Start of DATA EXTRACTS
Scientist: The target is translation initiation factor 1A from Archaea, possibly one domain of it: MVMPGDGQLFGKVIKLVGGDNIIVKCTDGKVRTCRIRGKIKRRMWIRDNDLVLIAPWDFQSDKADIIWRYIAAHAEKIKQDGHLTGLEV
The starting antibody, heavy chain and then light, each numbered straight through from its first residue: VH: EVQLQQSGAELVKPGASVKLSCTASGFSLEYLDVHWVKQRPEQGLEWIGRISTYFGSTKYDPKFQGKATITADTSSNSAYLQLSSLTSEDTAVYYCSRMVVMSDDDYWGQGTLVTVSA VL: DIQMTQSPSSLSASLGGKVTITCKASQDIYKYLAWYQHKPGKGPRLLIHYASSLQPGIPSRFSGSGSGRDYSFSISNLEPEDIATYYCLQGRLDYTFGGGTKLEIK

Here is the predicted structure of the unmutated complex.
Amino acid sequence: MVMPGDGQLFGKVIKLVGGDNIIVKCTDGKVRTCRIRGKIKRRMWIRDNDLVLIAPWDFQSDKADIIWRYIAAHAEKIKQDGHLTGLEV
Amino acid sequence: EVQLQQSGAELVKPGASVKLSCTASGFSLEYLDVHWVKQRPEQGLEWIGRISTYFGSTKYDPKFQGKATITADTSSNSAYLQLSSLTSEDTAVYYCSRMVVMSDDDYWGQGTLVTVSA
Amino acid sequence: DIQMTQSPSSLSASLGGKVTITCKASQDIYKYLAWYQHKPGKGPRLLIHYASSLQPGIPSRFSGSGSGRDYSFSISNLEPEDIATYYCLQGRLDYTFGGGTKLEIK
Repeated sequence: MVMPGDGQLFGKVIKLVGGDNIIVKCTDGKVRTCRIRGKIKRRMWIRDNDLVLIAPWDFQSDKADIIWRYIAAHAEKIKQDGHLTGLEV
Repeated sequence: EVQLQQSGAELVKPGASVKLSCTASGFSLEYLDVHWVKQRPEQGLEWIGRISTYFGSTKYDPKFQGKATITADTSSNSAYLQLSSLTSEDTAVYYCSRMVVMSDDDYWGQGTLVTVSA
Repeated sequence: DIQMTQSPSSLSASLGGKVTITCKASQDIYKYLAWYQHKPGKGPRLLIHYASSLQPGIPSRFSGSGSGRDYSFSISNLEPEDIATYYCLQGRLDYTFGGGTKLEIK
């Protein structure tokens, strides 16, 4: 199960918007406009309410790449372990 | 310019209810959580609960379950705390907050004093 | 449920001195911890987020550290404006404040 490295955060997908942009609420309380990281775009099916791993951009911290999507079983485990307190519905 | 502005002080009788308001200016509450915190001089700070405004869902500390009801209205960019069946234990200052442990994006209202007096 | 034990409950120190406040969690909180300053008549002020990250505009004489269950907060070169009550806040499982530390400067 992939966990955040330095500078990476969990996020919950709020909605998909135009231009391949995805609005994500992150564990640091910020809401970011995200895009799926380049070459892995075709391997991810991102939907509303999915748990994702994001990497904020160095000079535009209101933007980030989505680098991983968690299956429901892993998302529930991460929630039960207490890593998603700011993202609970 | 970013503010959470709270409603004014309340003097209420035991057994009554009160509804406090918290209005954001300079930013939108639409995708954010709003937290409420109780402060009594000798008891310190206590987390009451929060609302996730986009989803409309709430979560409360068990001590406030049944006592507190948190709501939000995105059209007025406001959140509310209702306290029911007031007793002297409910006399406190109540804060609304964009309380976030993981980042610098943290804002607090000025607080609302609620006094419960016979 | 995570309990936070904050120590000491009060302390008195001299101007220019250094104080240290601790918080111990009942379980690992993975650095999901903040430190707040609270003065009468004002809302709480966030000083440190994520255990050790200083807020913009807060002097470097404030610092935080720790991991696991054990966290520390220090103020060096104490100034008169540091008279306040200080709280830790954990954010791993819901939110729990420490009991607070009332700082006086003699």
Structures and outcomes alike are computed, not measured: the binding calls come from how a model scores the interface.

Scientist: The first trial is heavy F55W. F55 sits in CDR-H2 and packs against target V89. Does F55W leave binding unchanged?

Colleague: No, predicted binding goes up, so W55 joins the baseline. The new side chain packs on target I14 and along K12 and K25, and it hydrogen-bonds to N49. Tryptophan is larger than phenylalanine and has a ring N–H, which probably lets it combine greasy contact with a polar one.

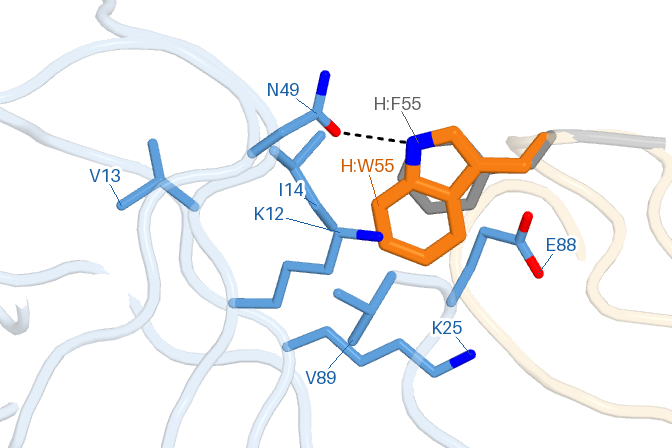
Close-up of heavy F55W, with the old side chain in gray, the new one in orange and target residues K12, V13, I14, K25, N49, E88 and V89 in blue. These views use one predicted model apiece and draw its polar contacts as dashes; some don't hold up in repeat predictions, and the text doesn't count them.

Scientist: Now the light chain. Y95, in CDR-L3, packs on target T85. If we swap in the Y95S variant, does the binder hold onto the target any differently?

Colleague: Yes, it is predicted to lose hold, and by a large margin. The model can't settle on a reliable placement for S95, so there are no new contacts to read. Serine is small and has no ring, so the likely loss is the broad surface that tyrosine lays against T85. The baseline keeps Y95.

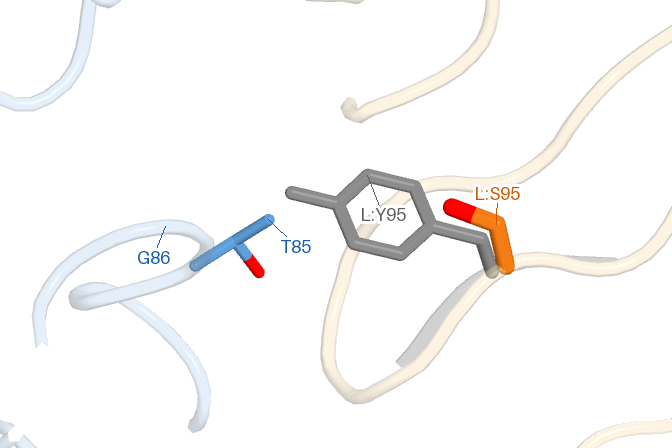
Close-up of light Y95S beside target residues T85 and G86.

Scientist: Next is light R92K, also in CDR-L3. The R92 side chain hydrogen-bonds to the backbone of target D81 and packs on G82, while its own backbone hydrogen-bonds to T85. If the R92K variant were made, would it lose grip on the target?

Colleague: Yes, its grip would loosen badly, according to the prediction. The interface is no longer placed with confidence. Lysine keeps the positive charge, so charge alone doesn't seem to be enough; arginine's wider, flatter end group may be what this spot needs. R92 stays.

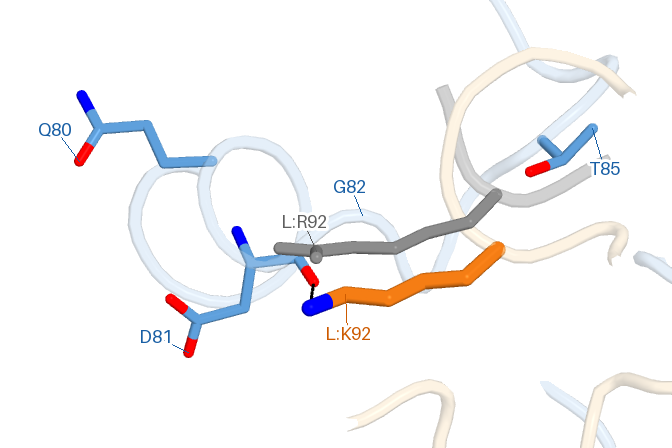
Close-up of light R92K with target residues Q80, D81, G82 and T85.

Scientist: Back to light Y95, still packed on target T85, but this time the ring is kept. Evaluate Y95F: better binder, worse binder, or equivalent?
End of DATA EXTRACTS
Write out the records shown above exactly, but do not include any images.

**YOUR RESPONSE:**
Scientist: The target is translation initiation factor 1A from Archaea, possibly one domain of it: MVMPGDGQLFGKVIKLVGGDNIIVKCTDGKVRTCRIRGKIKRRMWIRDNDLVLIAPWDFQSDKADIIWRYIAAHAEKIKQDGHLTGLEV
The starting antibody, heavy chain and then light, each numbered straight through from its first residue: VH: EVQLQQSGAELVKPGASVKLSCTASGFSLEYLDVHWVKQRPEQGLEWIGRISTYFGSTKYDPKFQGKATITADTSSNSAYLQLSSLTSEDTAVYYCSRMVVMSDDDYWGQGTLVTVSA VL: DIQMTQSPSSLSASLGGKVTITCKASQDIYKYLAWYQHKPGKGPRLLIHYASSLQPGIPSRFSGSGSGRDYSFSISNLEPEDIATYYCLQGRLDYTFGGGTKLEIK

Here is the predicted structure of the unmutated complex.
Amino acid sequence: MVMPGDGQLFGKVIKLVGGDNIIVKCTDGKVRTCRIRGKIKRRMWIRDNDLVLIAPWDFQSDKADIIWRYIAAHAEKIKQDGHLTGLEV
Amino acid sequence: EVQLQQSGAELVKPGASVKLSCTASGFSLEYLDVHWVKQRPEQGLEWIGRISTYFGSTKYDPKFQGKATITADTSSNSAYLQLSSLTSEDTAVYYCSRMVVMSDDDYWGQGTLVTVSA
Amino acid sequence: DIQMTQSPSSLSASLGGKVTITCKASQDIYKYLAWYQHKPGKGPRLLIHYASSLQPGIPSRFSGSGSGRDYSFSISNLEPEDIATYYCLQGRLDYTFGGGTKLEIK
Repeated sequence: MVMPGDGQLFGKVIKLVGGDNIIVKCTDGKVRTCRIRGKIKRRMWIRDNDLVLIAPWDFQSDKADIIWRYIAAHAEKIKQDGHLTGLEV
Repeated sequence: EVQLQQSGAELVKPGASVKLSCTASGFSLEYLDVHWVKQRPEQGLEWIGRISTYFGSTKYDPKFQGKATITADTSSNSAYLQLSSLTSEDTAVYYCSRMVVMSDDDYWGQGTLVTVSA
Repeated sequence: DIQMTQSPSSLSASLGGKVTITCKASQDIYKYLAWYQHKPGKGPRLLIHYASSLQPGIPSRFSGSGSGRDYSFSISNLEPEDIATYYCLQGRLDYTFGGGTKLEIK
């Protein structure tokens, strides 16, 4: 199960918007406009309410790449372990 | 310019209810959580609960379950705390907050004093 | 449920001195911890987020550290404006404040 490295955060997908942009609420309380990281775009099916791993951009911290999507079983485990307190519905 | 502005002080009788308001200016509450915190001089700070405004869902500390009801209205960019069946234990200052442990994006209202007096 | 034990409950120190406040969690909180300053008549002020990250505009004489269950907060070169009550806040499982530390400067 992939966990955040330095500078990476969990996020919950709020909605998909135009231009391949995805609005994500992150564990640091910020809401970011995200895009799926380049070459892995075709391997991810991102939907509303999915748990994702994001990497904020160095000079535009209101933007980030989505680098991983968690299956429901892993998302529930991460929630039960207490890593998603700011993202609970 | 970013503010959470709270409603004014309340003097209420035991057994009554009160509804406090918290209005954001300079930013939108639409995708954010709003937290409420109780402060009594000798008891310190206590987390009451929060609302996730986009989803409309709430979560409360068990001590406030049944006592507190948190709501939000995105059209007025406001959140509310209702306290029911007031007793002297409910006399406190109540804060609304964009309380976030993981980042610098943290804002607090000025607080609302609620006094419960016979 | 995570309990936070904050120590000491009060302390008195001299101007220019250094104080240290601790918080111990009942379980690992993975650095999901903040430190707040609270003065009468004002809302709480966030000083440190994520255990050790200083807020913009807060002097470097404030610092935080720790991991696991054990966290520390220090103020060096104490100034008169540091008279306040200080709280830790954990954010791993819901939110729990420490009991607070009332700082006086003699």
Structures and outcomes alike are computed, not measured: the binding calls come from how a model scores the interface.

Scientist: The first trial is heavy F55W. F55 sits in CDR-H2 and packs against target V89. Does F55W leave binding unchanged?

Colleague: No, predicted binding goes up, so W55 joins the baseline. The new side chain packs on target I14 and along K12 and K25, and it hydrogen-bonds to N49. Tryptophan is larger than phenylalanine and has a ring N–H, which probably lets it combine greasy contact with a polar one.

Close-up of heavy F55W, with the old side chain in gray, the new one in orange and target residues K12, V13, I14, K25, N49, E88 and V89 in blue. These views use one predicted model apiece and draw its polar contacts as dashes; some don't hold up in repeat predictions, and the text doesn't count them.

Scientist: Now the light chain. Y95, in CDR-L3, packs on target T85. If we swap in the Y95S variant, does the binder hold onto the target any differently?

Colleague: Yes, it is predicted to lose hold, and by a large margin. The model can't settle on a reliable placement for S95, so there are no new contacts to read. Serine is small and has no ring, so the likely loss is the broad surface that tyrosine lays against T85. The baseline keeps Y95.

Close-up of light Y95S beside target residues T85 and G86.

Scientist: Next is light R92K, also in CDR-L3. The R92 side chain hydrogen-bonds to the backbone of target D81 and packs on G82, while its own backbone hydrogen-bonds to T85. If the R92K variant were made, would it lose grip on the target?

Colleague: Yes, its grip would loosen badly, according to the prediction. The interface is no longer placed with confidence. Lysine keeps the positive charge, so charge alone doesn't seem to be enough; arginine's wider, flatter end group may be what this spot needs. R92 stays.

Close-up of light R92K with target residues Q80, D81, G82 and T85.

Scientist: Back to light Y95, still packed on target T85, but this time the ring is kept. Evaluate Y95F: better binder, worse binder, or equivalent?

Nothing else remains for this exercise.